[Stored items from a collection]

== == ==

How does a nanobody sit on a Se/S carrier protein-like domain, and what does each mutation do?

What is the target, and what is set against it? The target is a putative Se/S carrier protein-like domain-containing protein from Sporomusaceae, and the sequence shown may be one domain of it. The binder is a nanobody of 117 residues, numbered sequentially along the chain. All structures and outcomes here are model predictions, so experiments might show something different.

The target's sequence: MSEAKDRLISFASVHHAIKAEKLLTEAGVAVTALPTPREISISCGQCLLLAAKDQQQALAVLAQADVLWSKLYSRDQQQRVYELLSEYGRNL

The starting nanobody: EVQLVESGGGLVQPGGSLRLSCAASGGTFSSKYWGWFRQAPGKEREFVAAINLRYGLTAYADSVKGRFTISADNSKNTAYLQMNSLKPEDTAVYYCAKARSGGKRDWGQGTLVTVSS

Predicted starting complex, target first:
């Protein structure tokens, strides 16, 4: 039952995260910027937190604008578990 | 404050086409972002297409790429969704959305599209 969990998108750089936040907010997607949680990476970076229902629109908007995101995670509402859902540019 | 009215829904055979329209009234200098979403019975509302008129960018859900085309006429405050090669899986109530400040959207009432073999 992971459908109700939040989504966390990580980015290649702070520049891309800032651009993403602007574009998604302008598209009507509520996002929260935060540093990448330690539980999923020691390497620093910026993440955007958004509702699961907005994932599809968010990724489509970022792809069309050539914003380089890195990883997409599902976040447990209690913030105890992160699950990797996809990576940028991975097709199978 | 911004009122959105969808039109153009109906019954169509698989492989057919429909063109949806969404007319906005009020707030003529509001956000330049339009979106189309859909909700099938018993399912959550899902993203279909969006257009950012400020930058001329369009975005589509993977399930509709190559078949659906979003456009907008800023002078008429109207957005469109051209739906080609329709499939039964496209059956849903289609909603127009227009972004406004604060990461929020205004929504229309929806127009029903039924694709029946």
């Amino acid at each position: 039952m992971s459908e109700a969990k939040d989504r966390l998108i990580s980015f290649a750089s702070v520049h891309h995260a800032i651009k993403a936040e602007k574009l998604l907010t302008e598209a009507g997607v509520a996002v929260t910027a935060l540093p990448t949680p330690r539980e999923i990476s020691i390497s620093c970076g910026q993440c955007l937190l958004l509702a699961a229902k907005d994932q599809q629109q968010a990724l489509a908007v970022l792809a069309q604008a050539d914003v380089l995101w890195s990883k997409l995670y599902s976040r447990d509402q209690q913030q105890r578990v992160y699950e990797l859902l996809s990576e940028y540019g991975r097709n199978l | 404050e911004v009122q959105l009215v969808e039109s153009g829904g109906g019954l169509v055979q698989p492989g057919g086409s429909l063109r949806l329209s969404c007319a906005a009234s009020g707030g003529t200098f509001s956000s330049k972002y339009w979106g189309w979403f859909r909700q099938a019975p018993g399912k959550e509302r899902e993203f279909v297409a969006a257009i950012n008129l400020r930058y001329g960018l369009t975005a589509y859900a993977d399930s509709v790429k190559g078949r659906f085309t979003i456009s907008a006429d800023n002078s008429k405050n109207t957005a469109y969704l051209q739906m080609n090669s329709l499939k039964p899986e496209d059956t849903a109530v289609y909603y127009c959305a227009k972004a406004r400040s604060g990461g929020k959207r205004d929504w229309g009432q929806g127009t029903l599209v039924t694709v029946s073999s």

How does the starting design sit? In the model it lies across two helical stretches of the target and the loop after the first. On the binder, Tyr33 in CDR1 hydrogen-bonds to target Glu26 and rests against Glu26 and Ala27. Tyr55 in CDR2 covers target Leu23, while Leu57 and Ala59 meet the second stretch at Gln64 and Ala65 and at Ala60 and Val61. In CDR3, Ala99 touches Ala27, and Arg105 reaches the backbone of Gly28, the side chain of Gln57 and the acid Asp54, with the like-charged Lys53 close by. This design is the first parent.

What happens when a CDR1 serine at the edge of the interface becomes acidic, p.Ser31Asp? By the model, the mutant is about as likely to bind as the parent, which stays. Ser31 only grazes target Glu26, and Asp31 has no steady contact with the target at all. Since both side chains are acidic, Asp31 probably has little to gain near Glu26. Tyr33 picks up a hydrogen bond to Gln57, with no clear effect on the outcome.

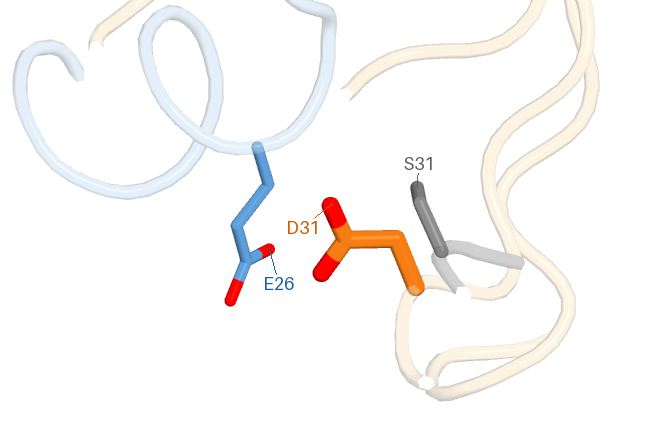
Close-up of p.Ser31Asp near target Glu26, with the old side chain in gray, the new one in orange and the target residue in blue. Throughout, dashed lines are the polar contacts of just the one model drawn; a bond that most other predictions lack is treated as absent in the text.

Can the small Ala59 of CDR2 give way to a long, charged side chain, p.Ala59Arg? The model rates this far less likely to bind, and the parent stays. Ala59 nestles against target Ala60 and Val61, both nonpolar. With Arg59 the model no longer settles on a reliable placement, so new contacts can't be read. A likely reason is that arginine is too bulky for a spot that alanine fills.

== == ==

With all pictures excluded, output exactly the lines from the one containing "How does the" through the final line of the entries, inclusive.

How does the starting design sit? In the model it lies across two helical stretches of the target and the loop after the first. On the binder, Tyr33 in CDR1 hydrogen-bonds to target Glu26 and rests against Glu26 and Ala27. Tyr55 in CDR2 covers target Leu23, while Leu57 and Ala59 meet the second stretch at Gln64 and Ala65 and at Ala60 and Val61. In CDR3, Ala99 touches Ala27, and Arg105 reaches the backbone of Gly28, the side chain of Gln57 and the acid Asp54, with the like-charged Lys53 close by. This design is the first parent.

What happens when a CDR1 serine at the edge of the interface becomes acidic, p.Ser31Asp? By the model, the mutant is about as likely to bind as the parent, which stays. Ser31 only grazes target Glu26, and Asp31 has no steady contact with the target at all. Since both side chains are acidic, Asp31 probably has little to gain near Glu26. Tyr33 picks up a hydrogen bond to Gln57, with no clear effect on the outcome.

Close-up of p.Ser31Asp near target Glu26, with the old side chain in gray, the new one in orange and the target residue in blue. Throughout, dashed lines are the polar contacts of just the one model drawn; a bond that most other predictions lack is treated as absent in the text.

Can the small Ala59 of CDR2 give way to a long, charged side chain, p.Ala59Arg? The model rates this far less likely to bind, and the parent stays. Ala59 nestles against target Ala60 and Val61, both nonpolar. With Arg59 the model no longer settles on a reliable placement, so new contacts can't be read. A likely reason is that arginine is too bulky for a spot that alanine fills.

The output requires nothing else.